Post-OBBBA projects face two viable tracks. Start by July 4, 2026, and preserve the four-year window, or start after July 2026 and energize by December 31, 2027. Either way, annual FEOC compliance becomes a standing condition.[2] The market effects are visible in the pipeline. The solar and storage surge through 2027 reflects developers racing to meet the July deadline. Storage is the relative policy winner, with standalone ITC eligibility and short build cycles sustaining low-teens GW annual deployment even as solar and wind moderate post-2027.
Under OBBBA, credit monetization is about more than start dates. It requires traceable supply chains, annual attestations, and managing recapture risk over ten years. Safe harbor vintage, FEOC exposure by component, tariff-adjusted EPC costs, and interconnection queue position now sit alongside merchant exposure in credit committee memos. Policy no longer just supports the build. It determines who can build, with what components, and by when.
[2] FEOC (Foreign Entity of Concern) compliance requires annual certification that projects do not exceed material assistance thresholds from prohibited foreign entities and that supply chain content from such entities remains below specified limits. Projects must maintain compliance for ten years or face tax credit recapture.

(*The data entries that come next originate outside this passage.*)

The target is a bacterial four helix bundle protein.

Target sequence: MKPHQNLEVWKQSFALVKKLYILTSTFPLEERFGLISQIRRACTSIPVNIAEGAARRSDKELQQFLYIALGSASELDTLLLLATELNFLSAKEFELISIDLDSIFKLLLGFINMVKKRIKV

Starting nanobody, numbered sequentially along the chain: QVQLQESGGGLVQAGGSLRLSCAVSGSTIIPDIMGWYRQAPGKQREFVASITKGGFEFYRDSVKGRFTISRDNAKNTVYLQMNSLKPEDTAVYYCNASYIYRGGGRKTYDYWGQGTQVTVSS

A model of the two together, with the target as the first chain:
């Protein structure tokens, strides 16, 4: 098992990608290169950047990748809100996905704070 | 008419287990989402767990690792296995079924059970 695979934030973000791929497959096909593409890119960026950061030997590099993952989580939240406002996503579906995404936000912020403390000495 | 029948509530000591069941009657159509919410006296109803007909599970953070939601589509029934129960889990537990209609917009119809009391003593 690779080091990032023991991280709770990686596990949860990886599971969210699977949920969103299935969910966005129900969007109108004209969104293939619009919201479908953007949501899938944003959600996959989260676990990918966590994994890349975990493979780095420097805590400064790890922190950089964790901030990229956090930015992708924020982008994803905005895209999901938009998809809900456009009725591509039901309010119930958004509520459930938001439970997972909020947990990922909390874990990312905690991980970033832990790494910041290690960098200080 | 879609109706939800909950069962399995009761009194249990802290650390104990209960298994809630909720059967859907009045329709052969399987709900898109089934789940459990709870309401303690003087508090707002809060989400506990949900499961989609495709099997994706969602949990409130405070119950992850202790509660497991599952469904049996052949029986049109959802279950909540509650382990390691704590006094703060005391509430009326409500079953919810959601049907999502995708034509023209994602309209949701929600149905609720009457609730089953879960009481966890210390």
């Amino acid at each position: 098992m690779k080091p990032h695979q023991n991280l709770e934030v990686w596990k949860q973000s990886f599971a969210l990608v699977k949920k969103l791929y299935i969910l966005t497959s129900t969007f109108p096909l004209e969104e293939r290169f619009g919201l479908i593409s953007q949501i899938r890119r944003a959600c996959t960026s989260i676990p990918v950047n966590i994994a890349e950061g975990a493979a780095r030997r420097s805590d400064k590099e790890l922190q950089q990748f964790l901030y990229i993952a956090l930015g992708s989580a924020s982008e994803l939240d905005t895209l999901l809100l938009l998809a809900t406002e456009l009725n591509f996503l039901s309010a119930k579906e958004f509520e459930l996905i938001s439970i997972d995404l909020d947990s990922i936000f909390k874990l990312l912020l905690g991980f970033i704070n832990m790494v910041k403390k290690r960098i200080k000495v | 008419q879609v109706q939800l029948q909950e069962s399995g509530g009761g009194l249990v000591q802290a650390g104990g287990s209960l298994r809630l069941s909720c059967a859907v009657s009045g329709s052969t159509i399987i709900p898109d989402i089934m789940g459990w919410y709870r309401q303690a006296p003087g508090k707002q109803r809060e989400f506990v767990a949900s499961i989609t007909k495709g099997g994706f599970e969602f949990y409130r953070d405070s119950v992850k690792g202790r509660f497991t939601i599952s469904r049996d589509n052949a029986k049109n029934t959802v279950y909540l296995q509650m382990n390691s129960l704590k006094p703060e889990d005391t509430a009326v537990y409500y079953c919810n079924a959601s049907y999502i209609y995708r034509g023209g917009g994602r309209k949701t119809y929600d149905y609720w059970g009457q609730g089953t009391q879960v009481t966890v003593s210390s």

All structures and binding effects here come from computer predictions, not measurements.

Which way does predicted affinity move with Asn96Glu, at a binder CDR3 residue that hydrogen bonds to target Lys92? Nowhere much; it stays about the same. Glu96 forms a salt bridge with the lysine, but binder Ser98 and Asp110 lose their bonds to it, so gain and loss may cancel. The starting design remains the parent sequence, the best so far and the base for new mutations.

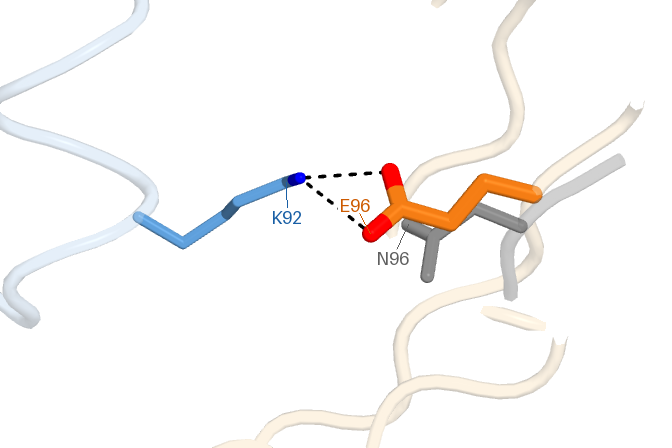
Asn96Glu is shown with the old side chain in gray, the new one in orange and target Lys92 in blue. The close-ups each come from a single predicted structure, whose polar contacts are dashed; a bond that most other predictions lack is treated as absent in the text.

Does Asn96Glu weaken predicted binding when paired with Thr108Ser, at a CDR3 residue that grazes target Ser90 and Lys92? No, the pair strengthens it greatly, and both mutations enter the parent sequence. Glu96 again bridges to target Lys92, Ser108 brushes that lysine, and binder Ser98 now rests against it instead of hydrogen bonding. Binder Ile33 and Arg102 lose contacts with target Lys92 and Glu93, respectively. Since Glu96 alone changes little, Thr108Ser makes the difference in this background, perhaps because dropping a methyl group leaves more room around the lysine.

LNG growth could price gas out, and renewables in
Policy sets the rules. LNG sets the floor under the fuel. US LNG export capacity is on track to increase by approximately 67% by 2028, rising from ~15 billion cubic feet a day (bcf/d) to ~25 bcf/d. As Gulf Coast liquefaction trains reach commercial operation at Golden Pass, Port Arthur, Plaquemines, Rio Grande, and Corpus Christi Stage III, feed gas demand for liquefaction will climb sharply. That gas must come from the same basins and pipelines that supply power plants across ERCOT, SPP South, and the Southeast.

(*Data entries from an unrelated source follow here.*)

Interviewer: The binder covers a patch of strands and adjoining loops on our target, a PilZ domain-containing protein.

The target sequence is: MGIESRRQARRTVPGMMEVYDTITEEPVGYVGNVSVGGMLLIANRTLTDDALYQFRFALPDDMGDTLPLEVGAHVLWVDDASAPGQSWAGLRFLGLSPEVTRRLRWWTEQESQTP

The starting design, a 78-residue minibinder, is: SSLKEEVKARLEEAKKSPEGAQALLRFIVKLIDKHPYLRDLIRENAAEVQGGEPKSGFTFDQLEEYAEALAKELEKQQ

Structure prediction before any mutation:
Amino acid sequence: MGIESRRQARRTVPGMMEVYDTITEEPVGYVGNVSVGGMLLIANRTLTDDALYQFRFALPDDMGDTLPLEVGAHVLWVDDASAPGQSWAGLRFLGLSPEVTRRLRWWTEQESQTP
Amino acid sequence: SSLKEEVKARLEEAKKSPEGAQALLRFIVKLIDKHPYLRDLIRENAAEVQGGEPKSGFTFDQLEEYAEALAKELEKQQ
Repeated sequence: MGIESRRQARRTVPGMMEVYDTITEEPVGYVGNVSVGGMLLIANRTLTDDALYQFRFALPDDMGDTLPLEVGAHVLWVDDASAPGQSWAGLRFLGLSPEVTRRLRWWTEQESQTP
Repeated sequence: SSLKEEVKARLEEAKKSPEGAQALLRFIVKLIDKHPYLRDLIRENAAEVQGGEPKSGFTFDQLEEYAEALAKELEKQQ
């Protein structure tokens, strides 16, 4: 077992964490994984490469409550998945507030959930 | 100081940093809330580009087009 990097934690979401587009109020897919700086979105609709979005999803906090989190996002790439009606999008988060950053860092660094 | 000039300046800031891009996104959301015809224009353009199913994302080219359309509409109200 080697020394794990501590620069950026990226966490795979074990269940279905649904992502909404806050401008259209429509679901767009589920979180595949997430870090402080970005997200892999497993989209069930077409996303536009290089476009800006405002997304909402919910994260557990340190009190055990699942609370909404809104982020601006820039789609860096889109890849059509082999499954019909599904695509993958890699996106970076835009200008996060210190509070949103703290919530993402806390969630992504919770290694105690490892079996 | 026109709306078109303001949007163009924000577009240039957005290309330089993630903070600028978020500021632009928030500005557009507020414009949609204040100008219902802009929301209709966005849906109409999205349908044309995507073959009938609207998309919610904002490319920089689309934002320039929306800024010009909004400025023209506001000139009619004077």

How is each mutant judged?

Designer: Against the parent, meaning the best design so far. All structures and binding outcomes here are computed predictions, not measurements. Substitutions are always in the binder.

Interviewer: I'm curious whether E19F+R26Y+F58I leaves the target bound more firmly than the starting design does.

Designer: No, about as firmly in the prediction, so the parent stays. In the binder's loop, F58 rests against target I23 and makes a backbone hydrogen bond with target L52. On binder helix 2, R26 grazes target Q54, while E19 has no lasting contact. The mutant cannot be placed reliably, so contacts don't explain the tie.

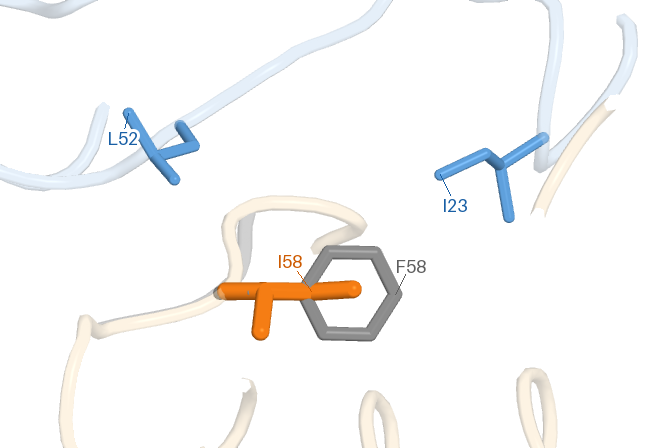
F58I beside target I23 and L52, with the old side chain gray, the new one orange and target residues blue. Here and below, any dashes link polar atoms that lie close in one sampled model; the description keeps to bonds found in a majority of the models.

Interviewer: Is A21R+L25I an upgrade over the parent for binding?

The math is straightforward. More LNG capacity means more feed gas pulled toward export terminals, tightening the availability of supply for domestic power generation. If scarcity develops, whether from production shortfalls, pipeline bottlenecks, or storage draws that can't keep pace, we could see natural gas prices rise, and that’s only part of the cost pressure facing the power sector.
Layer in the elevated capital costs of natural gas plant at USD 2,400/kW today and potentially USD 2,800/kW by 2028, and the economics tighten further. New gas capacity arriving late in the decade will need higher power prices to justify the investment. Existing gas plants will capture the margin, but new builds require returns that reflect both expensive turbines and more volatile fuel costs. The result could be upward pressure on wholesale prices and the power purchase agreements (PPA) levels that developers use to finance new projects.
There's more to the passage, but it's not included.